Top of MATERIAL PROVIDED

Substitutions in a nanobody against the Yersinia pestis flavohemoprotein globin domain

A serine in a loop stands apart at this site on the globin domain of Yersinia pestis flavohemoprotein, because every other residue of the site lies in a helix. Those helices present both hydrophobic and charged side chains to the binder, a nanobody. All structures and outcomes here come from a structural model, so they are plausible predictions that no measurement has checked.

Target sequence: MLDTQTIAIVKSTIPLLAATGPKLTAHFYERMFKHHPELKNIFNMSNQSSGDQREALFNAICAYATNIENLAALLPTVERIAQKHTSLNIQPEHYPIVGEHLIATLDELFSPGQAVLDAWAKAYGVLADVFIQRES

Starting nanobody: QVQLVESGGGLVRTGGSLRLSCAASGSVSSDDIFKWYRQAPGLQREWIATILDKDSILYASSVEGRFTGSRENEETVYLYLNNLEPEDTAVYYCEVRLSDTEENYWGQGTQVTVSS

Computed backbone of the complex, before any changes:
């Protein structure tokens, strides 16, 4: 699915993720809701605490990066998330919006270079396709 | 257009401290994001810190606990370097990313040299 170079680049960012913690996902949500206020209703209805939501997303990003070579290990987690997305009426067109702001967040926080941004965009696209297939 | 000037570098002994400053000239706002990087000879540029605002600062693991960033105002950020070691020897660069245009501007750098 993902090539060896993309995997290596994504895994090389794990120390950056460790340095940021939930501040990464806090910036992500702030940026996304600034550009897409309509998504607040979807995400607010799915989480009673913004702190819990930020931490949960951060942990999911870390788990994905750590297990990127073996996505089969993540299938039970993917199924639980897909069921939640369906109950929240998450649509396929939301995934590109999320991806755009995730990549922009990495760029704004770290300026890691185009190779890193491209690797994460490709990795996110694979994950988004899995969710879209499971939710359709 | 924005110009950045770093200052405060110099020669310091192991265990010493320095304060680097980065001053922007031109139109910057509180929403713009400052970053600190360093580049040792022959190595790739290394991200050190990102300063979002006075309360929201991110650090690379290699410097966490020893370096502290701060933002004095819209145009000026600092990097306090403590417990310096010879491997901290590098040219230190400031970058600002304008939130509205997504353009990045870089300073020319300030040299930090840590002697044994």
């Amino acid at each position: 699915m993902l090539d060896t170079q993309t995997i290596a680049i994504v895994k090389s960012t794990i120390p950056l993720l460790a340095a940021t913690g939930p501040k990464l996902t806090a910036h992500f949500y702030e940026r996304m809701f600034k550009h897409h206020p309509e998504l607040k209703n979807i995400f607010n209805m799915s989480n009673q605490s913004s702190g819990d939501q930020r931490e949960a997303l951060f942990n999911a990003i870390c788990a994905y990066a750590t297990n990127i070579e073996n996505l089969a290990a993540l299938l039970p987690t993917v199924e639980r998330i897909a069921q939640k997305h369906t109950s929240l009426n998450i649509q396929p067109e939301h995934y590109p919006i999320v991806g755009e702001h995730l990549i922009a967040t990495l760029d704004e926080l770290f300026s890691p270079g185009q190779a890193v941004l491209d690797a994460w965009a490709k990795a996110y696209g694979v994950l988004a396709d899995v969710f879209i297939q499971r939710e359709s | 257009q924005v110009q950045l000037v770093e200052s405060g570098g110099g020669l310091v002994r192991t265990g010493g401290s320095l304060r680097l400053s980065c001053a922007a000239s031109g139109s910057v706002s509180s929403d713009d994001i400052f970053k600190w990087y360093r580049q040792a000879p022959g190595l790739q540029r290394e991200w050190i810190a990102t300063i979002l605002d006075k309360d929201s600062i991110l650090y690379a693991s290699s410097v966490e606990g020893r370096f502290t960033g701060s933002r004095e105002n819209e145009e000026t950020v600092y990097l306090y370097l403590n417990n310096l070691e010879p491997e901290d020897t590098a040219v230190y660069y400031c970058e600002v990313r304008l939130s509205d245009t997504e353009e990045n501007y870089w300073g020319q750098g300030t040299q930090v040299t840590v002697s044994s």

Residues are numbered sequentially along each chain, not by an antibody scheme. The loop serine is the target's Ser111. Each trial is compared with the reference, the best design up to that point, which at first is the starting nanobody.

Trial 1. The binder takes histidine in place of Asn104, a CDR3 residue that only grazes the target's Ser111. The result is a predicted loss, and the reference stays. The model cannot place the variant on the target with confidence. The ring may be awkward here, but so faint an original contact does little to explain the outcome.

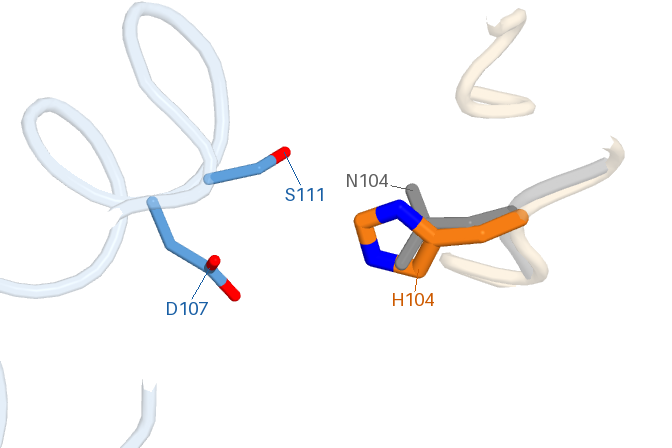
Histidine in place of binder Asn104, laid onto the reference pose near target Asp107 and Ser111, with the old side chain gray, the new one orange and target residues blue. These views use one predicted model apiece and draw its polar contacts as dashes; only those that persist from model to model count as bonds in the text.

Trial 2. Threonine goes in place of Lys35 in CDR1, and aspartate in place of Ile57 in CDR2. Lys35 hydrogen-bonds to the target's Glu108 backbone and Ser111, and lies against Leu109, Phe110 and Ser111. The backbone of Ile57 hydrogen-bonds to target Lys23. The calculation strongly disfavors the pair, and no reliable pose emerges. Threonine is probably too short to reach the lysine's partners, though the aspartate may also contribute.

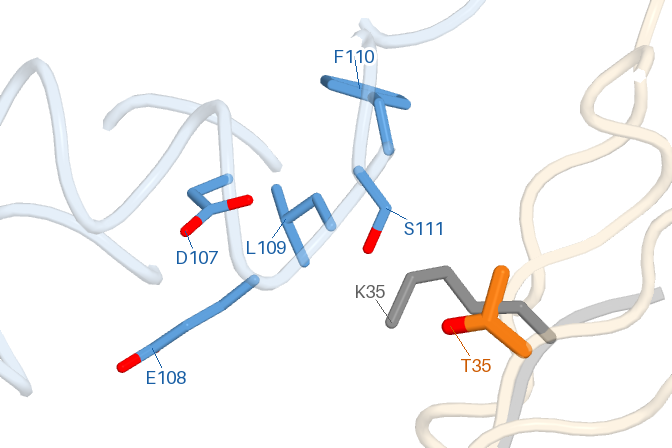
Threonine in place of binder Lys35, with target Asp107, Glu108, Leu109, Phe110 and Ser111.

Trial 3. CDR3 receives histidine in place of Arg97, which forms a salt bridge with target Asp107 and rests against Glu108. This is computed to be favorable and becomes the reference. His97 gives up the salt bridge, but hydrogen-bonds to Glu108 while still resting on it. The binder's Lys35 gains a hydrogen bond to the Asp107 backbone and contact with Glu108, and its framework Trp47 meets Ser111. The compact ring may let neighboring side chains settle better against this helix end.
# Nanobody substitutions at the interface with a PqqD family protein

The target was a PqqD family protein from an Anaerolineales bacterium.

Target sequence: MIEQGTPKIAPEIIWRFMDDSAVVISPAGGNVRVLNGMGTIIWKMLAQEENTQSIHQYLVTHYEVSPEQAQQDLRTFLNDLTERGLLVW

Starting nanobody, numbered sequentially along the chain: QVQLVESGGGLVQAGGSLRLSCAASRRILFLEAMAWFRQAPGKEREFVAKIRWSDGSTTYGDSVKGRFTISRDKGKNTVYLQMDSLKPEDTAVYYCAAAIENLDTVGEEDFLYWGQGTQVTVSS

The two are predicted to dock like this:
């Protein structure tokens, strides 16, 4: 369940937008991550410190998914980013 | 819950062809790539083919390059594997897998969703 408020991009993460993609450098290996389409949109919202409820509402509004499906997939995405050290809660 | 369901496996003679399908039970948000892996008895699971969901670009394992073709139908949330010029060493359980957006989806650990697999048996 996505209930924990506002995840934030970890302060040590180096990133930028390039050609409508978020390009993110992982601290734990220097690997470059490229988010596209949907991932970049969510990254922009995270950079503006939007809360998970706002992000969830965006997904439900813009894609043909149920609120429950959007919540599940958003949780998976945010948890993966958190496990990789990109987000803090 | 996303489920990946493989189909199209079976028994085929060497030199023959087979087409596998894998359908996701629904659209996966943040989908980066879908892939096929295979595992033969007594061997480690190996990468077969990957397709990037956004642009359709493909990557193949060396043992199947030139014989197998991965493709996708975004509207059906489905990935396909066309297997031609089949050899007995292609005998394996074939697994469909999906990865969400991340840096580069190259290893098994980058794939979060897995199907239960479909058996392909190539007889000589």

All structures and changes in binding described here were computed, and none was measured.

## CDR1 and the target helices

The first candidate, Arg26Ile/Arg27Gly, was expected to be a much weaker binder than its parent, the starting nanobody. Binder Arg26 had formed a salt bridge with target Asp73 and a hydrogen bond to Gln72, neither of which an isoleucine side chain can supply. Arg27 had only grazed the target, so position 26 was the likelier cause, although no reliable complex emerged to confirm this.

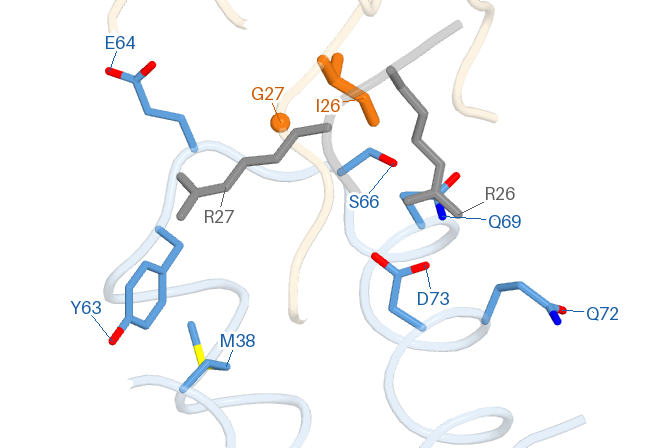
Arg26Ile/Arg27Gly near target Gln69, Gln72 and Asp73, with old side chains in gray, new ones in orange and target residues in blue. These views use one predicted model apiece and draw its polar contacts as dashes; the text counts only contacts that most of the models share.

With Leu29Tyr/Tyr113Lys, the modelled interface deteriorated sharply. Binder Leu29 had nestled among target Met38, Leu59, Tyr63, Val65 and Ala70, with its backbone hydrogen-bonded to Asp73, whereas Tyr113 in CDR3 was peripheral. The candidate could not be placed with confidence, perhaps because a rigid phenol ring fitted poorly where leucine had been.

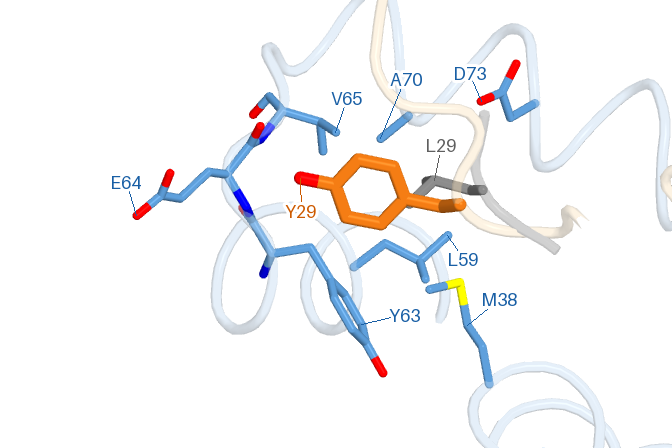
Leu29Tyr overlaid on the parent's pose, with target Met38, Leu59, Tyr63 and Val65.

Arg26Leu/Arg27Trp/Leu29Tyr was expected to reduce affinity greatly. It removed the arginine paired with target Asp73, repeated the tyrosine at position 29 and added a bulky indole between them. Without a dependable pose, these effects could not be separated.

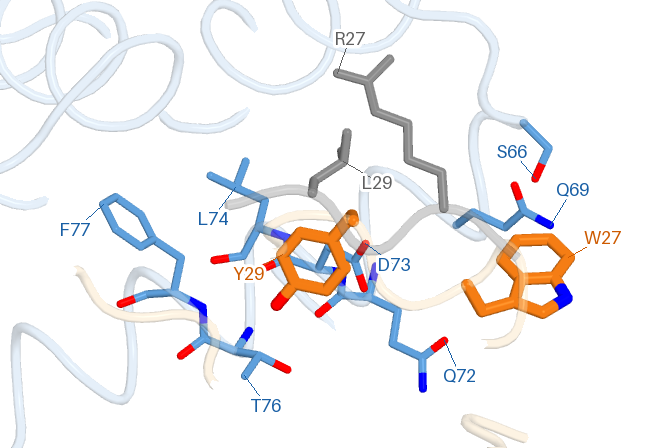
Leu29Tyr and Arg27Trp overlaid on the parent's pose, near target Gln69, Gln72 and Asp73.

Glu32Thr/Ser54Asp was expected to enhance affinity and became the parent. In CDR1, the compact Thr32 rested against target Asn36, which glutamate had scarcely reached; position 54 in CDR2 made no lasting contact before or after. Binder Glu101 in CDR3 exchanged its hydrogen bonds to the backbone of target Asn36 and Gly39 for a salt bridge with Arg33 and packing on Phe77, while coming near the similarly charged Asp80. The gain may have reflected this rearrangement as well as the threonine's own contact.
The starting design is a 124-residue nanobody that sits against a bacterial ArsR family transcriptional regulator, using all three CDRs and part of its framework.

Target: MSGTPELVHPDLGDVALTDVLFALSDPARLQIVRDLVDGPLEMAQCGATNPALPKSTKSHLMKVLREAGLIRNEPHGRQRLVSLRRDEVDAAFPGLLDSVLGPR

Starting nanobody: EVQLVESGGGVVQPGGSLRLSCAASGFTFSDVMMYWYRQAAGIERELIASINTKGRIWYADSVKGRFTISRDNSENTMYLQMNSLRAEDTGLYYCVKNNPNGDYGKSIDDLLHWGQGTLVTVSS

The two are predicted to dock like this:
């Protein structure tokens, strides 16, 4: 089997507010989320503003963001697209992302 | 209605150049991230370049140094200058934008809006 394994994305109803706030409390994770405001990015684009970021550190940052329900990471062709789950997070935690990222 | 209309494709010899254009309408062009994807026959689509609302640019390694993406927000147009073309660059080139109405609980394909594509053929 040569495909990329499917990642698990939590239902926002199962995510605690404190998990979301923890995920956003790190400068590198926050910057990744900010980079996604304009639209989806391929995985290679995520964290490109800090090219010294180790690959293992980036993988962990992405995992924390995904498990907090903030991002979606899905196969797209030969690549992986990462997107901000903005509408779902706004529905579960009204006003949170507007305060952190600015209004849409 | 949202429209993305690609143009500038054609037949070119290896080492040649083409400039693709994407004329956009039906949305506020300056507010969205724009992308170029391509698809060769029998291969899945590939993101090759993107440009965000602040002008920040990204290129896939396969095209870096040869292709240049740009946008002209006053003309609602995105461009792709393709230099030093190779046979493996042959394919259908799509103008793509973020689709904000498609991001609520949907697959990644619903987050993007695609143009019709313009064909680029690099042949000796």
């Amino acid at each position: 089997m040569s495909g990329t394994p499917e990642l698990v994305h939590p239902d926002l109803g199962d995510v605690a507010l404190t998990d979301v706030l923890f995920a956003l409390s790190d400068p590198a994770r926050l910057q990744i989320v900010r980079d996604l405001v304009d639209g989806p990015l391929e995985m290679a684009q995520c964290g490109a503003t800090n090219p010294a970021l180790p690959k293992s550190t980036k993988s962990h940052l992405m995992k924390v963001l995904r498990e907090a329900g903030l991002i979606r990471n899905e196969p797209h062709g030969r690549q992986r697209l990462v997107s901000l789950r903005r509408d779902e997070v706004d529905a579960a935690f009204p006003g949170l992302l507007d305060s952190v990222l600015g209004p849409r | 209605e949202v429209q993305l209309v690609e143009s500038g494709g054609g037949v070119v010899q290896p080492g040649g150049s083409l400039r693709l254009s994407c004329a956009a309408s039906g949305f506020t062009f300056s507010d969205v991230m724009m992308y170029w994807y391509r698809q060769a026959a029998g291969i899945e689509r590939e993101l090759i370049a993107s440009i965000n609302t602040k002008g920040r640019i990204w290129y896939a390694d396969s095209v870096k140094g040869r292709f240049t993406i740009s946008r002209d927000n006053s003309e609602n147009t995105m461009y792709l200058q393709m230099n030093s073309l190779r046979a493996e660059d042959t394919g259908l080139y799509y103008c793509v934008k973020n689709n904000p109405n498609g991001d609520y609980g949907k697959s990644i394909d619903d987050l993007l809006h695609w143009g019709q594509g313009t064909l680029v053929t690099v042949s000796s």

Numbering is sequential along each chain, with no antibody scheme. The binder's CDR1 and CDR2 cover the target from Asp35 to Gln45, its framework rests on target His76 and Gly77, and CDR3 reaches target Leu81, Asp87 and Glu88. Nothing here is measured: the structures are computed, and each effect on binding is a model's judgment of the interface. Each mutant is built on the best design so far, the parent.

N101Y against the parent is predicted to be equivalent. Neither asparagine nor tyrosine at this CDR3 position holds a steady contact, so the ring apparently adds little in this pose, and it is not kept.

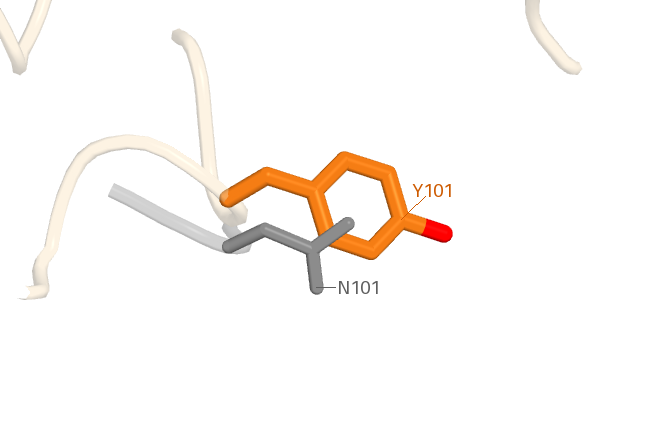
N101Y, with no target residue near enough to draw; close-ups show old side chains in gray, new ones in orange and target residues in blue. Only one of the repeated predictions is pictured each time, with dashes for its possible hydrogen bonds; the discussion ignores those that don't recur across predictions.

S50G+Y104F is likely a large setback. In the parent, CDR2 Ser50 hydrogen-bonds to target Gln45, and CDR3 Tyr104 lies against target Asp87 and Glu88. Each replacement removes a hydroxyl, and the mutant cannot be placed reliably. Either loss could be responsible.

Bottom of MATERIAL PROVIDED

■ **INSTRUCTIONS TO FOLLOW**:
Go through the entries above and report each line with the string "complex" in it.

■ **SOLUTION TO THE PROBLEM**:
Computed backbone of the complex, before any changes:
The first candidate, Arg26Ile/Arg27Gly, was expected to be a much weaker binder than its parent, the starting nanobody. Binder Arg26 had formed a salt bridge with target Asp73 and a hydrogen bond to Gln72, neither of which an isoleucine side chain can supply. Arg27 had only grazed the target, so position 26 was the likelier cause, although no reliable complex emerged to confirm this.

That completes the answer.